Dose titration in patients who had not met their goals by visit 2 increased the SEA LDL-C goal achievement rates from 34.9% to 50.0%. Patients with a high cardiovascular risk may especially benefit from dose titration in this scenario because their rates of morbidity and mortality are higher than those with a low or moderate risk.

Tolerance of atorvastatin was considered excellent or good by most patients and PCPs during our study. The discontinuation rate of 1.5% related to the AEs that occurred with atorvastatin treatment compares favorably with discontinuation rates of 88%, 69%, and 4.4% reported with the use of niacin, sequestrants, and other statins, respectively.^21,25 The incidence of AEs at visit 3 was significantly lower than at visit 2 in patients without dose titration. This information can help to reassure patients who are experiencing early nonserious AEs and to optimize treatment compliance.

The incidences of AEs and serious AEs were not higher for patients lost to follow-up after visit 2 than those of patients who completed the study. These results validate our tolerability data and minimize the role of AEs in patients' failure to adhere to the treatment regimen. Sustained reassurance and education are essential in optimizing patients' compliance in the primary care setting.

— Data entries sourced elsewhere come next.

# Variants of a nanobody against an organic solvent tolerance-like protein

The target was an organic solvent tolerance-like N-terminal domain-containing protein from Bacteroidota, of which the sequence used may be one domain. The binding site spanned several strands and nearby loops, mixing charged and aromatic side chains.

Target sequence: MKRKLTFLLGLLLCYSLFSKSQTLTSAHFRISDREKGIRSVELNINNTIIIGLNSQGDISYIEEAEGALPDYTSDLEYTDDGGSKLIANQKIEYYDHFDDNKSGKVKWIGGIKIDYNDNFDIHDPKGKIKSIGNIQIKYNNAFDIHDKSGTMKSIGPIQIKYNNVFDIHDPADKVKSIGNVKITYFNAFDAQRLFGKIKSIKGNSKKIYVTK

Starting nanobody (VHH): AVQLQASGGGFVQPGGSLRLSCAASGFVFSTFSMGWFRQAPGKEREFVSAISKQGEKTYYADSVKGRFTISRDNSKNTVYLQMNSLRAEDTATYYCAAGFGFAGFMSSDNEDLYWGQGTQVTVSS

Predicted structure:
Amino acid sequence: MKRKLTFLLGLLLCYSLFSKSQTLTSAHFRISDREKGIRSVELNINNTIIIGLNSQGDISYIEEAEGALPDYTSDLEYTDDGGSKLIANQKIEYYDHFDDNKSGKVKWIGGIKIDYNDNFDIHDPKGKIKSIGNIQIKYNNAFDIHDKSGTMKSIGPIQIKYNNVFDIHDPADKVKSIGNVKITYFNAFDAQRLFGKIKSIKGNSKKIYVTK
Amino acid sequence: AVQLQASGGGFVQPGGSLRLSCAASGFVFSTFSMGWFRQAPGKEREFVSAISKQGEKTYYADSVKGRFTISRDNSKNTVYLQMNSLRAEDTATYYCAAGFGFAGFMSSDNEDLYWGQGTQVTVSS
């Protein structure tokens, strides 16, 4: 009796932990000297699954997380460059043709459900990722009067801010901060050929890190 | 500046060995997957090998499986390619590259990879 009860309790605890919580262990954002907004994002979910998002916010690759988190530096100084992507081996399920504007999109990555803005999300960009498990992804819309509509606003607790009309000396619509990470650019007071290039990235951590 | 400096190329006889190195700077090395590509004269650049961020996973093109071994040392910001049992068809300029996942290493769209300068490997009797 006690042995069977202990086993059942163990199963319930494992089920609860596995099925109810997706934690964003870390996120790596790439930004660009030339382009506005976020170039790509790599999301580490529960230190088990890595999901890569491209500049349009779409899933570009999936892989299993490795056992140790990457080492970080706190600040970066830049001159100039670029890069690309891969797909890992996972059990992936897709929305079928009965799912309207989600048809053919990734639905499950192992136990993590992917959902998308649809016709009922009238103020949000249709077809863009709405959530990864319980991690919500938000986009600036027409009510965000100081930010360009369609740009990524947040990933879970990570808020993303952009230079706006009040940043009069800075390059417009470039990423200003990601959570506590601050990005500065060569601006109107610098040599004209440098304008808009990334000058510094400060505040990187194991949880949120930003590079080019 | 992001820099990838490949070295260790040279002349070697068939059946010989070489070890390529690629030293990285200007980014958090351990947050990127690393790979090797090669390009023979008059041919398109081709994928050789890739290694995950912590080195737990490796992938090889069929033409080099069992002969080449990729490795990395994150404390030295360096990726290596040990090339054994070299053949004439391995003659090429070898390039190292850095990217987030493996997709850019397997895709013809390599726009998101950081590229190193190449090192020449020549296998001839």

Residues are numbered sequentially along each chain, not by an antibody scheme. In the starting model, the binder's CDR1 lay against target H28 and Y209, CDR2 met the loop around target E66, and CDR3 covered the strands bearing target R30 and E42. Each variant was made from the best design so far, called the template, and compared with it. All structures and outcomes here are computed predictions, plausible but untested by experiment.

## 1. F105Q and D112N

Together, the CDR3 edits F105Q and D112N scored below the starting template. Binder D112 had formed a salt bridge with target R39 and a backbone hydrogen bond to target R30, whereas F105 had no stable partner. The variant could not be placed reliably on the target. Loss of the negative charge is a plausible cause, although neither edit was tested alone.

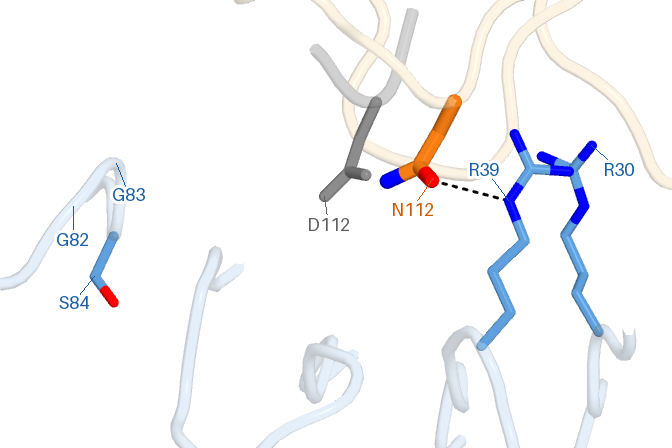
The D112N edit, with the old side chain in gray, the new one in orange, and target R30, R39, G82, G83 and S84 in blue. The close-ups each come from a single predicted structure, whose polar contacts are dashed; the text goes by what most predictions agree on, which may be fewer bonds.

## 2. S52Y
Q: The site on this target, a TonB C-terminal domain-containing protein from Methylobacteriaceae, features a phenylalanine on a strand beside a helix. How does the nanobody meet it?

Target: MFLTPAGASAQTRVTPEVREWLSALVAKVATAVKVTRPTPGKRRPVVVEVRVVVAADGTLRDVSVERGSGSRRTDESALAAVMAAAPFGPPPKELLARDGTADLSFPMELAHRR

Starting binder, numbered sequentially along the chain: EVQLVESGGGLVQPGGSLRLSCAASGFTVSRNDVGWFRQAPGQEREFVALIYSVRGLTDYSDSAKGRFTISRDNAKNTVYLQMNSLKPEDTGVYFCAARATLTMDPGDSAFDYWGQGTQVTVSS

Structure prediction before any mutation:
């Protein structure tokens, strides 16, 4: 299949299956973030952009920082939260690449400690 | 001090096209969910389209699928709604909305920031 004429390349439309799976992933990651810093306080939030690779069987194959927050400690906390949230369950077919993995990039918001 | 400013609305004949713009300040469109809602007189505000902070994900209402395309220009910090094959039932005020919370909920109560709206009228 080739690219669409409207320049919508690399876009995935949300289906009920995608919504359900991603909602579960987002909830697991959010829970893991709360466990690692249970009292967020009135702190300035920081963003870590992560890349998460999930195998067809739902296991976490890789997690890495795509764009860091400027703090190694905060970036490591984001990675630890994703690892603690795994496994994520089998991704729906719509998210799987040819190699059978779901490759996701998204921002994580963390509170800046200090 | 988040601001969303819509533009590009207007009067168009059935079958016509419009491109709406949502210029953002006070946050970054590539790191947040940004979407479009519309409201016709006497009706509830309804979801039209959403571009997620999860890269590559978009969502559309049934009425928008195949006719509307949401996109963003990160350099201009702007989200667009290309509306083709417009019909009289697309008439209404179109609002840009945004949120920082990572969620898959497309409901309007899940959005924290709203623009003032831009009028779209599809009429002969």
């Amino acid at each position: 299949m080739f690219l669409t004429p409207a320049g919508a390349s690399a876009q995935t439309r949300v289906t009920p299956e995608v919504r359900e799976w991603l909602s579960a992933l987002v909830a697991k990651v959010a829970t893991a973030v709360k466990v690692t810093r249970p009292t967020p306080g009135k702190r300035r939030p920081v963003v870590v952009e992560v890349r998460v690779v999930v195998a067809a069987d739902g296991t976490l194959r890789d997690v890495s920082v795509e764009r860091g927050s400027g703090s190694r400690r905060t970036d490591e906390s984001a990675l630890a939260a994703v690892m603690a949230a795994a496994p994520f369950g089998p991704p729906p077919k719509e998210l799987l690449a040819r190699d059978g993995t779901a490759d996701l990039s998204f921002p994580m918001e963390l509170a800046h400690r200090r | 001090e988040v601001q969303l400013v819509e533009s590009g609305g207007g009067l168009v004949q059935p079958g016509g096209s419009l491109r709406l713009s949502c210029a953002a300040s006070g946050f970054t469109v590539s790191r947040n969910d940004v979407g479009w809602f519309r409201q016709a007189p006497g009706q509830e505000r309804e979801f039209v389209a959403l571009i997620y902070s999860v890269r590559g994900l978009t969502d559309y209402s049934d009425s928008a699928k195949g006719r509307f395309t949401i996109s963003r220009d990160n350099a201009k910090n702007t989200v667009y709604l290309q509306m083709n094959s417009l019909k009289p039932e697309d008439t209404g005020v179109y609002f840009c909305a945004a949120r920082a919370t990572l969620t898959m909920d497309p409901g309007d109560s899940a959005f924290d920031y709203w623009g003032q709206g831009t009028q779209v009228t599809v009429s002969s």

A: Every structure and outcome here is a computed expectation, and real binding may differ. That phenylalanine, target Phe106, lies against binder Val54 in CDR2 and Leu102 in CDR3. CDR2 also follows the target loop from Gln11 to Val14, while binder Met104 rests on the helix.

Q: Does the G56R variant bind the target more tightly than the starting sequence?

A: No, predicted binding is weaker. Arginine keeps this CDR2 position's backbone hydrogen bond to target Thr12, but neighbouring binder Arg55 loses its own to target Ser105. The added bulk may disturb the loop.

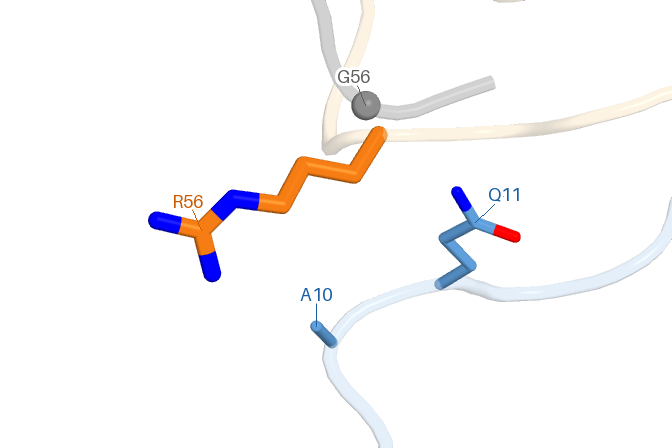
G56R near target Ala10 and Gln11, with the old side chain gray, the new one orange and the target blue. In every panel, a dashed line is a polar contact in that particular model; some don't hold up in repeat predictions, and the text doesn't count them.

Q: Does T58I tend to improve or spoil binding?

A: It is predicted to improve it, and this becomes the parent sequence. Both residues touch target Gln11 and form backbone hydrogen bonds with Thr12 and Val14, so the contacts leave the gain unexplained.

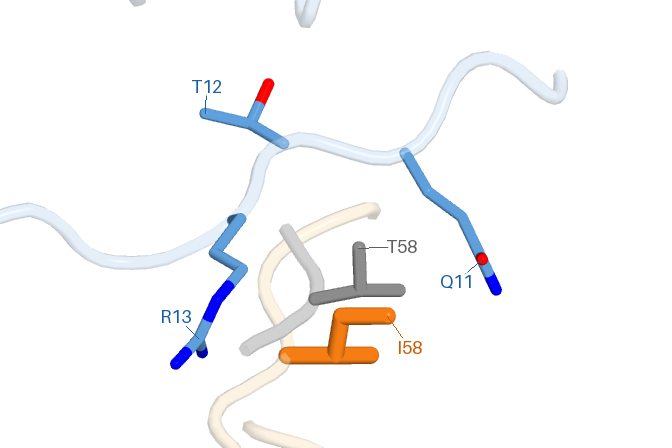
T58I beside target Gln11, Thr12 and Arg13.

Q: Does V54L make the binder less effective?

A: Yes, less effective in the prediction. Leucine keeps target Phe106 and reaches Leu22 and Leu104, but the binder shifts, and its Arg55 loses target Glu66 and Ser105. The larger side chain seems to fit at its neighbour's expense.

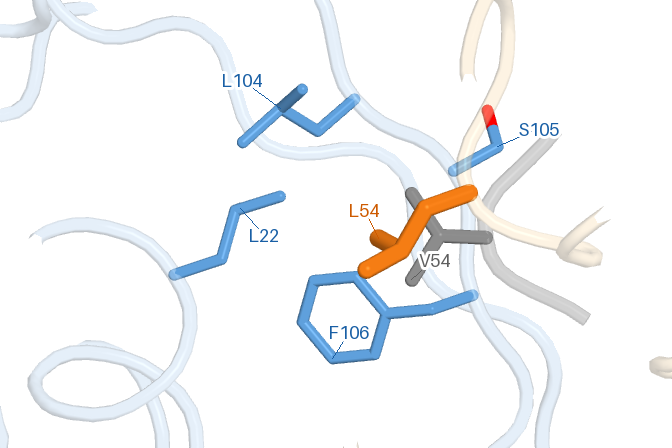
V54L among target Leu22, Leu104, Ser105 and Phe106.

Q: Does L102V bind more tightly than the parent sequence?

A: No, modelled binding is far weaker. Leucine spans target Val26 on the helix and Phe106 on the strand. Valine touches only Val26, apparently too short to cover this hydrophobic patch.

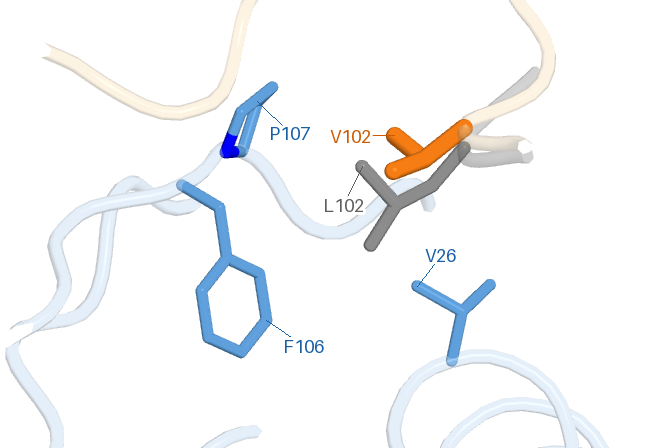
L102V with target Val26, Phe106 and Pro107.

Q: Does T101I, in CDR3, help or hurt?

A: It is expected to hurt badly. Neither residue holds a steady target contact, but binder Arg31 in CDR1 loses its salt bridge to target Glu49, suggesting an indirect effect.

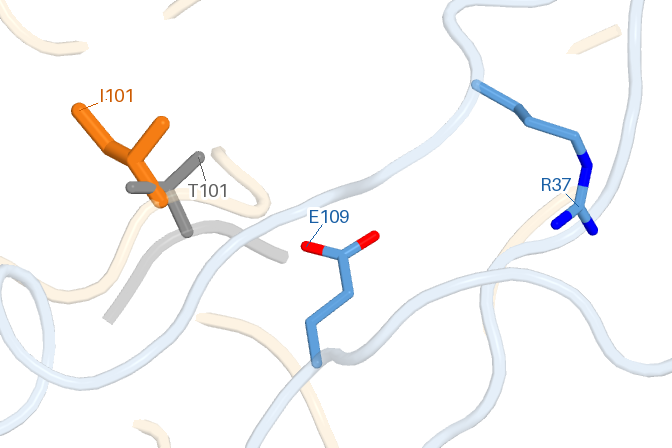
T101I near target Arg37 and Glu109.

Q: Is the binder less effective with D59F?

The CHEAP study analyzed data only from those patients who attended the scheduled follow-up study visits. When a patient did not comply with the study visits, data could not be collected and analyzed, no matter how high the dropout potential. The bias related to dropouts in the study was unavoidable.

Conclusions

In this study population, the use of atorvastatin in the primary care setting was associated with high achievement rates of the SEA LDL-C goals and with a substantial decrease in TG levels. In addition, a considerable increase in HDL-C levels occurred. Tolerability with atorvastatin was reported to be excellent or good by most of the patients and PCPs, respectively. The incidence of serious AEs was minimal, as reported by both patients and PCPs.